Assignment -> Pick every line out of the entries below that has the string "from", and copy it.

Excerpted records ->
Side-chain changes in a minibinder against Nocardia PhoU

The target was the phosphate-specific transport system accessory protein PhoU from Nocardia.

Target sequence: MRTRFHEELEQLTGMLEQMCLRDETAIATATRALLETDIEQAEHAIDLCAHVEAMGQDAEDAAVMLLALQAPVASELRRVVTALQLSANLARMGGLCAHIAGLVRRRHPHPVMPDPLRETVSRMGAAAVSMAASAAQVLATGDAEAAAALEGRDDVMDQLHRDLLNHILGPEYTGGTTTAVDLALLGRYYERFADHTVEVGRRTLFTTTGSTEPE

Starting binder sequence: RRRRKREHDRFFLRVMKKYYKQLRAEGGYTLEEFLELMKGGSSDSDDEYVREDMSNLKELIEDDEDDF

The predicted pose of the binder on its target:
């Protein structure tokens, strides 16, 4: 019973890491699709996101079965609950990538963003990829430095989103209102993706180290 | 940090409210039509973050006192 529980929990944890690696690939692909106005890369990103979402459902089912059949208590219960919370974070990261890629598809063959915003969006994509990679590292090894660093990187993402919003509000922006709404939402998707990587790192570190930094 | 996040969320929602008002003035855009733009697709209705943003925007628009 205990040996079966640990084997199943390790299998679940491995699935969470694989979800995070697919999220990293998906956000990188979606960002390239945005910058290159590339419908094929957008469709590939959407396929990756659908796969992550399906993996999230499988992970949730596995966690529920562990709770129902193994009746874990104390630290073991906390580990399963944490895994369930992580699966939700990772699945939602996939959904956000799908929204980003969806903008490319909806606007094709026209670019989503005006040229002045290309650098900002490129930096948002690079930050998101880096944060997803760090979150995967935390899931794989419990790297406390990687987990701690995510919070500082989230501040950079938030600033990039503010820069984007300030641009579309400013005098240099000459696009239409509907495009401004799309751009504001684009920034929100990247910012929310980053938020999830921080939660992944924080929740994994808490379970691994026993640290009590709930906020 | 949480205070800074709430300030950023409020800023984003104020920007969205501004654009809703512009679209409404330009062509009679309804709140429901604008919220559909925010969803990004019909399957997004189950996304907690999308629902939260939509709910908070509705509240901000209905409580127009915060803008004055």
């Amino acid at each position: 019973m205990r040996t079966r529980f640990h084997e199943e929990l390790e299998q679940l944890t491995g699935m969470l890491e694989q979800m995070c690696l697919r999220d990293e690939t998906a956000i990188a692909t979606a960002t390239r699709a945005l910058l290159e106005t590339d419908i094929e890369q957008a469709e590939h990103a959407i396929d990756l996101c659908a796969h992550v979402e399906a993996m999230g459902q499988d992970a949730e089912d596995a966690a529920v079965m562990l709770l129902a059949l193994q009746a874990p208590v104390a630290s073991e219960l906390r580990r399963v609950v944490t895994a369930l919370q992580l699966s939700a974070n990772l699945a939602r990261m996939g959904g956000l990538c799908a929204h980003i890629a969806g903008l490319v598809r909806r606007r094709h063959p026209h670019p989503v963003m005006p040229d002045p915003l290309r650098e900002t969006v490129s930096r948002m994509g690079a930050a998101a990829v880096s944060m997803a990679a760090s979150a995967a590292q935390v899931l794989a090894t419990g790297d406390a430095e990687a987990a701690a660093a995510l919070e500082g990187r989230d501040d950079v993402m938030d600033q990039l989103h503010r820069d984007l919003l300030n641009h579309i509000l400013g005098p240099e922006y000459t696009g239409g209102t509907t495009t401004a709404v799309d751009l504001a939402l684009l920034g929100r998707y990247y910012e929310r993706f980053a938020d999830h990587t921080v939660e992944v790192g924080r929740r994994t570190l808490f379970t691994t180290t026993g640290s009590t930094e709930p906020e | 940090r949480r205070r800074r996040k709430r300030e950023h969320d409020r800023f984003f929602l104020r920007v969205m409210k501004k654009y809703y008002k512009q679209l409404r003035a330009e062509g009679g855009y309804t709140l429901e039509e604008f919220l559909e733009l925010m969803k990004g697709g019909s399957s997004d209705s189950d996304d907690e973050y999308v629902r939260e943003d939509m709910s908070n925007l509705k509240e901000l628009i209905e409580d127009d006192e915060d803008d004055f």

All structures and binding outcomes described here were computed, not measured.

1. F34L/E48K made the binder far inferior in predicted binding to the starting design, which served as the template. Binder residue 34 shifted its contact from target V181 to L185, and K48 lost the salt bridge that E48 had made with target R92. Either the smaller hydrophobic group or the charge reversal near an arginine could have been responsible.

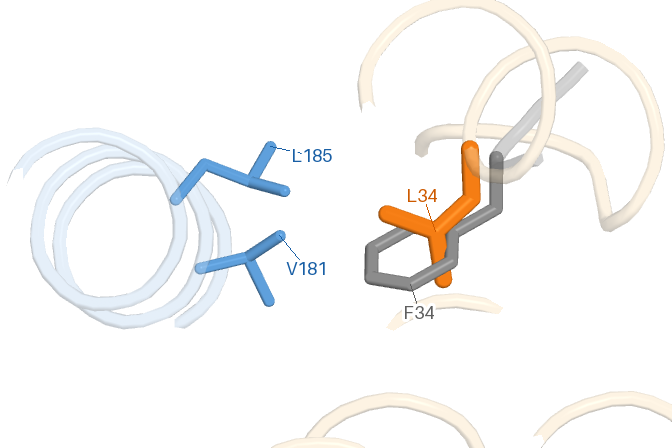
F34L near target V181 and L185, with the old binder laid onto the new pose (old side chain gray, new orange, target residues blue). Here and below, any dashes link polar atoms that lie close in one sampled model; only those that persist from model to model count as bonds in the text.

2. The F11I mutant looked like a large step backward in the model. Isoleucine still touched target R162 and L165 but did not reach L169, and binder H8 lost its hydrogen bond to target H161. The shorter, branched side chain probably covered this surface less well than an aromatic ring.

Task solution ->
The target was the phosphate-specific transport system accessory protein PhoU from Nocardia.
1. F34L/E48K made the binder far inferior in predicted binding to the starting design, which served as the template. Binder residue 34 shifted its contact from target V181 to L185, and K48 lost the salt bridge that E48 had made with target R92. Either the smaller hydrophobic group or the charge reversal near an arginine could have been responsible.
F34L near target V181 and L185, with the old binder laid onto the new pose (old side chain gray, new orange, target residues blue). Here and below, any dashes link polar atoms that lie close in one sampled model; only those that persist from model to model count as bonds in the text.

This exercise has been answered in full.